Título: Oferta de ações frustra plano do governo
Autor:
Fonte: Valor Econômico, 17/05/2010, EU& .S.A., p. D5
Não foi apenas o discurso da Petrobras que mudou desde o anúncio da capitalização. Sem que tenha havido uma explicação clara, o modelo da operação também foi alterado, a começar pela troca de um aumento de capital privado por uma oferta pública de ações com prioridade para os atuais acionistas da estatal.
Segundo Almir Barbassa, diretor financeiro e de relações com investidores da Petrobras, o problema do modelo inicial é que a empresa define um preço de subscrição das ações em uma determinada data, e a operação só ocorre de fato cerca de 60 dias depois.
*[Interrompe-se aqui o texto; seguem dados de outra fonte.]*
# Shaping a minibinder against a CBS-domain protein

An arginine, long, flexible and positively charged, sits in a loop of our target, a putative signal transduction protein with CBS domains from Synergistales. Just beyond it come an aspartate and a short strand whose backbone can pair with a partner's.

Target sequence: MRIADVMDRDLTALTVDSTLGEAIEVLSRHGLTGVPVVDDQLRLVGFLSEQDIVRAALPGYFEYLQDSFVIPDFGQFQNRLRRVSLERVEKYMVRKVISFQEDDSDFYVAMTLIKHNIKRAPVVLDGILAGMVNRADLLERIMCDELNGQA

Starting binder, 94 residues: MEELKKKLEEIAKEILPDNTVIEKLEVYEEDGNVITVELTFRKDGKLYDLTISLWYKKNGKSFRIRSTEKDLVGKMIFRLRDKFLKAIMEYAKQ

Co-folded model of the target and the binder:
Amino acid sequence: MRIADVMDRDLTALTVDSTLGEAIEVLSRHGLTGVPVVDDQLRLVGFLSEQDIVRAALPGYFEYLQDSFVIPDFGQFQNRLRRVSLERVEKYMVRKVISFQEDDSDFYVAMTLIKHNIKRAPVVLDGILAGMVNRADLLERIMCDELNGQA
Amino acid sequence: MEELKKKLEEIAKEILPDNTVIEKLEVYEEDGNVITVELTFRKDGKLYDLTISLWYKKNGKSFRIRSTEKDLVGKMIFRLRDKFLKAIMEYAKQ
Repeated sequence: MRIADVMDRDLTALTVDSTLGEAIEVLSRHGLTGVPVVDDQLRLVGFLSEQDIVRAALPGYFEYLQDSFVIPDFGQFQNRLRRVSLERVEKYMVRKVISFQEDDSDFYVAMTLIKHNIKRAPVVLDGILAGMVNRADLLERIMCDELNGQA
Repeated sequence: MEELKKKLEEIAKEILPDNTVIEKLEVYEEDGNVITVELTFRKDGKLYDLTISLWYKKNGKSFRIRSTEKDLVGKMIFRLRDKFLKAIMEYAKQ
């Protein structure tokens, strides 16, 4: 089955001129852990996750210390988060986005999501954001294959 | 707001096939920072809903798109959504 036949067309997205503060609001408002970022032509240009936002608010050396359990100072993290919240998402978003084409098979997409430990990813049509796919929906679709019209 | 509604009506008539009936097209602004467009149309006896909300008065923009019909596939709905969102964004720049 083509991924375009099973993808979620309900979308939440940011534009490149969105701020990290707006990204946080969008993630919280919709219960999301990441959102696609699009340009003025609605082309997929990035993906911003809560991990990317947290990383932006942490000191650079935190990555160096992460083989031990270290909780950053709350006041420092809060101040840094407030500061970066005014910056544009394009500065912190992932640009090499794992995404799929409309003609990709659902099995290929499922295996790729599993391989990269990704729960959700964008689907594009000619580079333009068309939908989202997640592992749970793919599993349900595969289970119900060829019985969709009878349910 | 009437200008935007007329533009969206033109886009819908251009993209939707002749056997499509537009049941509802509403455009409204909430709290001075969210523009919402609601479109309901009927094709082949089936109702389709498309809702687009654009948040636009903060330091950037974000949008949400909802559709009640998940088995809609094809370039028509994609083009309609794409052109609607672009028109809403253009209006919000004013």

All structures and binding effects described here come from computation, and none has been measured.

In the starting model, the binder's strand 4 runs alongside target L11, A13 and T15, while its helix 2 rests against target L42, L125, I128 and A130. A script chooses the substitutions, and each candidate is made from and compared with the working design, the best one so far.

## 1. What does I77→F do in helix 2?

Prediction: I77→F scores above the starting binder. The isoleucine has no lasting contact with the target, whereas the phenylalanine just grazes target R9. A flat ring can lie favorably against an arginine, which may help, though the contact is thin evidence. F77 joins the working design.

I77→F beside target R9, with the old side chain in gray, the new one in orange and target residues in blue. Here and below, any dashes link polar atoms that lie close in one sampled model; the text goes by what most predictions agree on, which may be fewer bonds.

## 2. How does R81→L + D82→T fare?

Se o papel caísse na bolsa nesse intervalo, a operação poderia ser um fracasso. A justificativa é razoável, mas cabe a pergunta: será que o governo e a Petrobras não sabiam como funcionava um aumento de capital privado em agosto de 2009?
Em matéria publicada pelo Valor no dia 1º de setembro, o diretor financeiro da Petrobras dizia que o trâmite da oferta privada era "relativamente rápido", inclusive quando considerados os prazos para o exercício do aumento de capital por parte dos minoritários e para a liquidação.
Na leitura dos analistas, a mudança para oferta pública teria sido adotada por três possíveis razões. A primeira é que o processo burocrático para sua realização é mais curto - e não resta muito tempo para a Petrobras realizar a oferta até julho, como pretende.
A segunda razão é que por esse sistema se amplia o leque potencial de investidores que participarão da operação, mesmo que no modelo inicial fosse possível a venda de direitos de subscrição para outros investidores.
O terceiro motivo está na formação de preço da ação, que será determinado conforme a demanda do mercado - e não por uma decisão unilateral da administração -, o que permite que o investidor coloque no preço do papel as dúvidas em relação à oferta.
Em resumo, a visão é de que o novo modelo é mais pró-mercado e a proposta inicial atendia mais aos interesses do governo.
Reforçando essa ideia, na edição de setembro de 2009 da revista Valor Investe, um diretor da Petrobras que pediu para não ter o nome revelado defendia o uso da oferta pública tradicional desde o princípio, mas dizia que a decisão era do controlador, e não dos executivos.
A oferta privada contemplava melhor a intenção declarada da União de aumentar sua fatia no capital total da companhia. Embora controle a Petrobras com 55,7% das ações com direito a voto, o governo possui apenas 32% do capital total da companhia.
Uma evidência de que esse era o propósito é que, naquele momento, a estatal dizia não precisar, necessariamente, do dinheiro da capitalização. E mesmo no caso dos até 5 bilhões barris da cessão onerosa, que seriam muito bem-vindos, não havia urgência para a cessão, uma vez que apenas nos campos do pré-sal já descobertos - Iara, Tupi, Guará e no Parque das Baleias -, há de 10,6 bilhões a 16 bilhões de barris para serem recuperados e não existe infraestrutura para a exploração imediata desses campos.
No dia 10 de setembro, o Valor publicou a seguinte frase de Gabrielli: "A velocidade do pré-sal além disso [desses blocos] vai ser muito determinada pela capacidade de produção de sondas, de barcos de apoio, árvores de natal molhadas, de "flowlines", de infraestrutura para entrega de suprimento, de gente para operar esses sistemas. É isso que vai limitar o crescimento."
Elevar a fatia no capital da estatal seria importante para conseguir justificar por que a empresa foi escolhida como operadora única do petróleo na camada pré-sal, conforme o novo marco regulatório enviado para o Congresso Nacional. Alguns membros do próprio governo diziam que a estatal não poderia ser favorecida por ter boa parte do capital na mão de investidores estrangeiros. Sem dinheiro para injetar na companhia, o governo entraria com os barris.
No momento atual, ainda existe a preferência da Petrobras pelo modelo de cessão onerosa, que lhe dará os barris diretamente - sem licitação -, e com um preço menor do que seria caso o governo tivesse um conhecimento maior das áreas a serem cedidas. Mas o que parece mover o interesse da empresa é o dinheiro que viria com o aumento de capital - que antes não era tido como necessário -, a fim de cumprir o plano de investimento da companhia.
"A capitalização é de uma vez. É para entrar de US$ 15 bilhões a US$ 25 bilhões este ano para manter a razão capital/dívida e dívida/lajida", disse Gabrielli em entrevista publicada no dia 24 de março pelo Valor.
Além do caixa que entra na operação, o aumento do patrimônio líquido possibilitará novas emissões de dívida.